• Task statement: When you transcribe the listing that follows, keep every line exact and omit the pictures.

• Data for review:
--- START ---

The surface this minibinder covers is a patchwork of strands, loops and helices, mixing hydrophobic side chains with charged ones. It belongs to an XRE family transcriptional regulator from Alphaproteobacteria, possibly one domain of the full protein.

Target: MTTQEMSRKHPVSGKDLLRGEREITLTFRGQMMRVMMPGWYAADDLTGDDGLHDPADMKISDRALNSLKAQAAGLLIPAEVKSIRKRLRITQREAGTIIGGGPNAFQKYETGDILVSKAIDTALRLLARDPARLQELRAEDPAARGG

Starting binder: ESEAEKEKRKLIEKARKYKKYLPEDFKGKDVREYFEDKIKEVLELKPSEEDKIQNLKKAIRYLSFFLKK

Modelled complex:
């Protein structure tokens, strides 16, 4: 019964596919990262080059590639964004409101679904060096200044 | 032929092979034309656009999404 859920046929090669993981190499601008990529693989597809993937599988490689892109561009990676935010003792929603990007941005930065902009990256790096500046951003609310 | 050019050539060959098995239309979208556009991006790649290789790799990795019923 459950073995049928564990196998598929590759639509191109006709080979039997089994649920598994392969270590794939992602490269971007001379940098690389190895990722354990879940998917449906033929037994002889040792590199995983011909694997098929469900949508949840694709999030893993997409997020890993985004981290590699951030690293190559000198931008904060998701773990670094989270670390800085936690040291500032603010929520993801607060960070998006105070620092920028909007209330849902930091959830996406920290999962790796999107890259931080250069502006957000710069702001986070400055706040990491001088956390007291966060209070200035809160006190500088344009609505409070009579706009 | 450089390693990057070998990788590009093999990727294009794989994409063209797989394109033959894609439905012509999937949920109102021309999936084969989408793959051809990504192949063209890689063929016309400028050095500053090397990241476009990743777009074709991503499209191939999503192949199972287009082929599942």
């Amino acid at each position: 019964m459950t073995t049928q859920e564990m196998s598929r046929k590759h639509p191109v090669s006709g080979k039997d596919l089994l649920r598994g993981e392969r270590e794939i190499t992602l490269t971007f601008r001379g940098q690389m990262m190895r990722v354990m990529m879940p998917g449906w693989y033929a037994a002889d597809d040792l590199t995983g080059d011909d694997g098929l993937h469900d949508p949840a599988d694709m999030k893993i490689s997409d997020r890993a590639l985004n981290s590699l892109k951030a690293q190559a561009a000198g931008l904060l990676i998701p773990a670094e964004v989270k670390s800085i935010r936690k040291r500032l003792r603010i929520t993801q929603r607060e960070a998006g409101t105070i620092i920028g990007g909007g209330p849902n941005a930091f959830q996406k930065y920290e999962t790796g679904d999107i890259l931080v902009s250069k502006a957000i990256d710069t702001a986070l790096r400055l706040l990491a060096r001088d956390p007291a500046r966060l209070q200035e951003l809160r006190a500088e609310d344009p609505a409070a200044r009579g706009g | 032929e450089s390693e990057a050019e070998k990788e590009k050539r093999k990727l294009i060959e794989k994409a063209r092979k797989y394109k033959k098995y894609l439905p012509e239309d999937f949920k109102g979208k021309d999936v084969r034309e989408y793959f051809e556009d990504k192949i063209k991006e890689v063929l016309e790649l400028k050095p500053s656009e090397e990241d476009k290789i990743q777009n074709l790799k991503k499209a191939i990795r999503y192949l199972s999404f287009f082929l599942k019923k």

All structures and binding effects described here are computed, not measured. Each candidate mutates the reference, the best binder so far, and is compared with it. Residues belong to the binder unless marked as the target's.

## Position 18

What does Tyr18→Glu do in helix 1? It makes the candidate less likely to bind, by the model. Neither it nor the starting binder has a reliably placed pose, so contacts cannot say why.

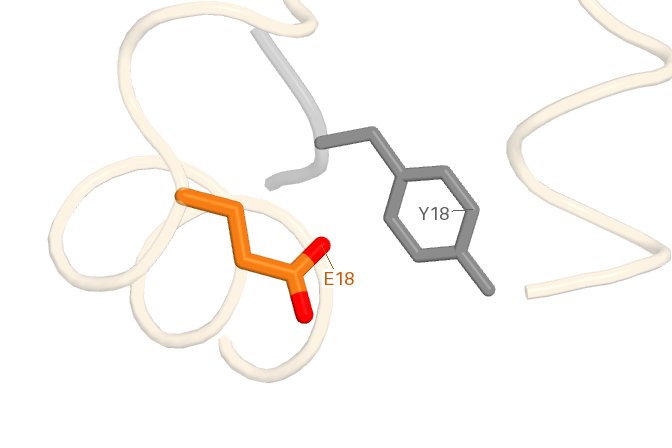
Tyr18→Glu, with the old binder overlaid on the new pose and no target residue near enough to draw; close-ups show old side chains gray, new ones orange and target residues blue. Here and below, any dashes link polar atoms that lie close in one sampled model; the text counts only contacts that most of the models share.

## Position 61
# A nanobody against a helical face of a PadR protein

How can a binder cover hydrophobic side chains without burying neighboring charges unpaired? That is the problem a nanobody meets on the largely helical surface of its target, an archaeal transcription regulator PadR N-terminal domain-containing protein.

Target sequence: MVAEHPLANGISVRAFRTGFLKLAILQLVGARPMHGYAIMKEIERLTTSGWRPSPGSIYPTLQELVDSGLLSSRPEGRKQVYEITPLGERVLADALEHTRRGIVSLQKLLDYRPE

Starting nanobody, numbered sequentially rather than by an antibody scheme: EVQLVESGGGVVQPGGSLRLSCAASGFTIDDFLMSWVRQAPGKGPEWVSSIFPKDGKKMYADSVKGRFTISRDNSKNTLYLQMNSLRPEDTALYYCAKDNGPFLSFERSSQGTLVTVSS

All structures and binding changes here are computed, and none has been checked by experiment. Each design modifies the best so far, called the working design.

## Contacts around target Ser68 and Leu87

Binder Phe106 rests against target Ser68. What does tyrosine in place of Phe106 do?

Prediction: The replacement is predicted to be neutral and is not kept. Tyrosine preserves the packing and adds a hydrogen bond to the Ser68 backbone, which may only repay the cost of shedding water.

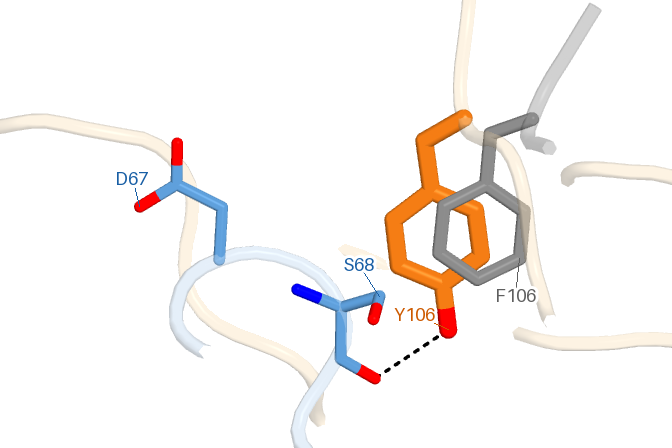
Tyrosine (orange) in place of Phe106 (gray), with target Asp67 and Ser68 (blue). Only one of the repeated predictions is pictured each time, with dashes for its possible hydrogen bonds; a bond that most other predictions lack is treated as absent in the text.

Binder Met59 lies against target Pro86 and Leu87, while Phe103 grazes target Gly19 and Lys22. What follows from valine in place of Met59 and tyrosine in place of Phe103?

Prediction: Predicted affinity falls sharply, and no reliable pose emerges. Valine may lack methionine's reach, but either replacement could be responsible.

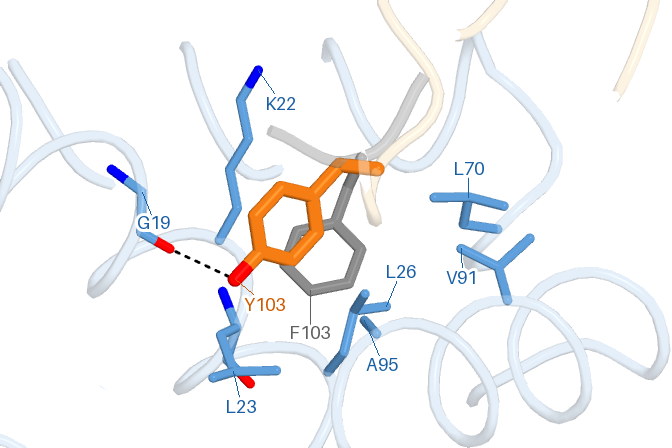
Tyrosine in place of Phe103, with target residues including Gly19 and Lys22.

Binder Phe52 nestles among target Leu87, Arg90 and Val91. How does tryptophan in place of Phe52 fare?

--- END ---

• Task result:
The surface this minibinder covers is a patchwork of strands, loops and helices, mixing hydrophobic side chains with charged ones. It belongs to an XRE family transcriptional regulator from Alphaproteobacteria, possibly one domain of the full protein.

Target: MTTQEMSRKHPVSGKDLLRGEREITLTFRGQMMRVMMPGWYAADDLTGDDGLHDPADMKISDRALNSLKAQAAGLLIPAEVKSIRKRLRITQREAGTIIGGGPNAFQKYETGDILVSKAIDTALRLLARDPARLQELRAEDPAARGG

Starting binder: ESEAEKEKRKLIEKARKYKKYLPEDFKGKDVREYFEDKIKEVLELKPSEEDKIQNLKKAIRYLSFFLKK

Modelled complex:
């Protein structure tokens, strides 16, 4: 019964596919990262080059590639964004409101679904060096200044 | 032929092979034309656009999404 859920046929090669993981190499601008990529693989597809993937599988490689892109561009990676935010003792929603990007941005930065902009990256790096500046951003609310 | 050019050539060959098995239309979208556009991006790649290789790799990795019923 459950073995049928564990196998598929590759639509191109006709080979039997089994649920598994392969270590794939992602490269971007001379940098690389190895990722354990879940998917449906033929037994002889040792590199995983011909694997098929469900949508949840694709999030893993997409997020890993985004981290590699951030690293190559000198931008904060998701773990670094989270670390800085936690040291500032603010929520993801607060960070998006105070620092920028909007209330849902930091959830996406920290999962790796999107890259931080250069502006957000710069702001986070400055706040990491001088956390007291966060209070200035809160006190500088344009609505409070009579706009 | 450089390693990057070998990788590009093999990727294009794989994409063209797989394109033959894609439905012509999937949920109102021309999936084969989408793959051809990504192949063209890689063929016309400028050095500053090397990241476009990743777009074709991503499209191939999503192949199972287009082929599942």
């Amino acid at each position: 019964m459950t073995t049928q859920e564990m196998s598929r046929k590759h639509p191109v090669s006709g080979k039997d596919l089994l649920r598994g993981e392969r270590e794939i190499t992602l490269t971007f601008r001379g940098q690389m990262m190895r990722v354990m990529m879940p998917g449906w693989y033929a037994a002889d597809d040792l590199t995983g080059d011909d694997g098929l993937h469900d949508p949840a599988d694709m999030k893993i490689s997409d997020r890993a590639l985004n981290s590699l892109k951030a690293q190559a561009a000198g931008l904060l990676i998701p773990a670094e964004v989270k670390s800085i935010r936690k040291r500032l003792r603010i929520t993801q929603r607060e960070a998006g409101t105070i620092i920028g990007g909007g209330p849902n941005a930091f959830q996406k930065y920290e999962t790796g679904d999107i890259l931080v902009s250069k502006a957000i990256d710069t702001a986070l790096r400055l706040l990491a060096r001088d956390p007291a500046r966060l209070q200035e951003l809160r006190a500088e609310d344009p609505a409070a200044r009579g706009g | 032929e450089s390693e990057a050019e070998k990788e590009k050539r093999k990727l294009i060959e794989k994409a063209r092979k797989y394109k033959k098995y894609l439905p012509e239309d999937f949920k109102g979208k021309d999936v084969r034309e989408y793959f051809e556009d990504k192949i063209k991006e890689v063929l016309e790649l400028k050095p500053s656009e090397e990241d476009k290789i990743q777009n074709l790799k991503k499209a191939i990795r999503y192949l199972s999404f287009f082929l599942k019923k």

All structures and binding effects described here are computed, not measured. Each candidate mutates the reference, the best binder so far, and is compared with it. Residues belong to the binder unless marked as the target's.

## Position 18

What does Tyr18→Glu do in helix 1? It makes the candidate less likely to bind, by the model. Neither it nor the starting binder has a reliably placed pose, so contacts cannot say why.

Tyr18→Glu, with the old binder overlaid on the new pose and no target residue near enough to draw; close-ups show old side chains gray, new ones orange and target residues blue. Here and below, any dashes link polar atoms that lie close in one sampled model; the text counts only contacts that most of the models share.

## Position 61
# A nanobody against a helical face of a PadR protein

How can a binder cover hydrophobic side chains without burying neighboring charges unpaired? That is the problem a nanobody meets on the largely helical surface of its target, an archaeal transcription regulator PadR N-terminal domain-containing protein.

Target sequence: MVAEHPLANGISVRAFRTGFLKLAILQLVGARPMHGYAIMKEIERLTTSGWRPSPGSIYPTLQELVDSGLLSSRPEGRKQVYEITPLGERVLADALEHTRRGIVSLQKLLDYRPE

Starting nanobody, numbered sequentially rather than by an antibody scheme: EVQLVESGGGVVQPGGSLRLSCAASGFTIDDFLMSWVRQAPGKGPEWVSSIFPKDGKKMYADSVKGRFTISRDNSKNTLYLQMNSLRPEDTALYYCAKDNGPFLSFERSSQGTLVTVSS

All structures and binding changes here are computed, and none has been checked by experiment. Each design modifies the best so far, called the working design.

## Contacts around target Ser68 and Leu87

Binder Phe106 rests against target Ser68. What does tyrosine in place of Phe106 do?

Prediction: The replacement is predicted to be neutral and is not kept. Tyrosine preserves the packing and adds a hydrogen bond to the Ser68 backbone, which may only repay the cost of shedding water.

Tyrosine (orange) in place of Phe106 (gray), with target Asp67 and Ser68 (blue). Only one of the repeated predictions is pictured each time, with dashes for its possible hydrogen bonds; a bond that most other predictions lack is treated as absent in the text.

Binder Met59 lies against target Pro86 and Leu87, while Phe103 grazes target Gly19 and Lys22. What follows from valine in place of Met59 and tyrosine in place of Phe103?

Prediction: Predicted affinity falls sharply, and no reliable pose emerges. Valine may lack methionine's reach, but either replacement could be responsible.

Tyrosine in place of Phe103, with target residues including Gly19 and Lys22.

Binder Phe52 nestles among target Leu87, Arg90 and Val91. How does tryptophan in place of Phe52 fare?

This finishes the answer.